▶ [EXERCISE]
Give the data again exactly, from its opening line through the line in which "Co-folded model of" appears.
======== EXERCISE DATA ========
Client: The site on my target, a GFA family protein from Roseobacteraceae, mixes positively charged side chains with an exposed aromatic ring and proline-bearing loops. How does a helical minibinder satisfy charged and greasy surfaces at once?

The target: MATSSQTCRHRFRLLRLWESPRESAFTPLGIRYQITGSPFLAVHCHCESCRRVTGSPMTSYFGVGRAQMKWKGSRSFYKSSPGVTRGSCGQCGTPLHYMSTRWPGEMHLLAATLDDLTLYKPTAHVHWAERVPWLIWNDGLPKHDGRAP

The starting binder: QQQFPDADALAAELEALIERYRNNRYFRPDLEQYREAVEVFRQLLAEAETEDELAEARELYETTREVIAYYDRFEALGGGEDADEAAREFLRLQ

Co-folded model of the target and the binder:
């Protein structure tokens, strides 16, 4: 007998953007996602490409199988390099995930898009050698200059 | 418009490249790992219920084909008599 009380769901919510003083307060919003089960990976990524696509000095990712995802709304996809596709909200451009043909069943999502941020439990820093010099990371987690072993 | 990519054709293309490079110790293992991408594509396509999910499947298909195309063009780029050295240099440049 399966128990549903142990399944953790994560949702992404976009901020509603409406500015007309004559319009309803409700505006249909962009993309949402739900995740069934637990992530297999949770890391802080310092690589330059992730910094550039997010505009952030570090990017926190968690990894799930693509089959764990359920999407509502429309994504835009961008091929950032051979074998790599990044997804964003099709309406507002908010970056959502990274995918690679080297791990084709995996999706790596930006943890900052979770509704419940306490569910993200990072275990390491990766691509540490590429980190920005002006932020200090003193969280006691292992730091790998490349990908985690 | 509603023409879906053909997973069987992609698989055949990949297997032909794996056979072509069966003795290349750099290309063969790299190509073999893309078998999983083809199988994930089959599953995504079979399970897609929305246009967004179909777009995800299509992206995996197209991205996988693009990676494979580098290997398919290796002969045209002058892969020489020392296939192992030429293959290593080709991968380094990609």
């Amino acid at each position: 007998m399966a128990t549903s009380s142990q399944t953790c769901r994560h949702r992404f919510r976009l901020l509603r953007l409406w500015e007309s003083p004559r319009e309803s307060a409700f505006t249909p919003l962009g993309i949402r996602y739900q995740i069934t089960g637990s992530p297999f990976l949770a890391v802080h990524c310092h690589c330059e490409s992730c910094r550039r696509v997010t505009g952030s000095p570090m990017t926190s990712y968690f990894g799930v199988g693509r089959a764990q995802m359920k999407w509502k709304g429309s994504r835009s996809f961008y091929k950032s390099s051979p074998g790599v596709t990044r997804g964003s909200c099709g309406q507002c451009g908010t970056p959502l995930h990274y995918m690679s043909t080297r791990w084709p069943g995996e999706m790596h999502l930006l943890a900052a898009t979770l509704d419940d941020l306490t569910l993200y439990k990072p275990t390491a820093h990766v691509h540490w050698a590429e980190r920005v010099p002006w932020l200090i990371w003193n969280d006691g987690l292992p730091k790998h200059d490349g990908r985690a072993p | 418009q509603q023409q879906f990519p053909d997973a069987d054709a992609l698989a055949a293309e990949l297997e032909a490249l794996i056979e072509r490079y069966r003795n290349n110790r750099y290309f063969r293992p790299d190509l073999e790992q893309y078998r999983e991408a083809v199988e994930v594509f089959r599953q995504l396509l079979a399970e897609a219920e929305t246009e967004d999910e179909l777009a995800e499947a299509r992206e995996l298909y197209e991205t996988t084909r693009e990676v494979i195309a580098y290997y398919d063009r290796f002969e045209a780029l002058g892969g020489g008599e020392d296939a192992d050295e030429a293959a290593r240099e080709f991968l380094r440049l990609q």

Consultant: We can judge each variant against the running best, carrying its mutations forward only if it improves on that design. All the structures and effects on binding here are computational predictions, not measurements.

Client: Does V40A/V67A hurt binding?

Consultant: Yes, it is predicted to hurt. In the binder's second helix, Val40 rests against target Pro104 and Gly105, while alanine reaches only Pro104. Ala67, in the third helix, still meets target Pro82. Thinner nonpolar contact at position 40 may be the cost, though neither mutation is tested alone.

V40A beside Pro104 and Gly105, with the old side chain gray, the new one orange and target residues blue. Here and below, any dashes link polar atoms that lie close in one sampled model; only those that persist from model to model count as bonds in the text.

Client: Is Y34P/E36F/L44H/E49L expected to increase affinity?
========
▶ [YOUR SOLUTION]
Client: The site on my target, a GFA family protein from Roseobacteraceae, mixes positively charged side chains with an exposed aromatic ring and proline-bearing loops. How does a helical minibinder satisfy charged and greasy surfaces at once?

The target: MATSSQTCRHRFRLLRLWESPRESAFTPLGIRYQITGSPFLAVHCHCESCRRVTGSPMTSYFGVGRAQMKWKGSRSFYKSSPGVTRGSCGQCGTPLHYMSTRWPGEMHLLAATLDDLTLYKPTAHVHWAERVPWLIWNDGLPKHDGRAP

The starting binder: QQQFPDADALAAELEALIERYRNNRYFRPDLEQYREAVEVFRQLLAEAETEDELAEARELYETTREVIAYYDRFEALGGGEDADEAAREFLRLQ

Co-folded model of the target and the binder:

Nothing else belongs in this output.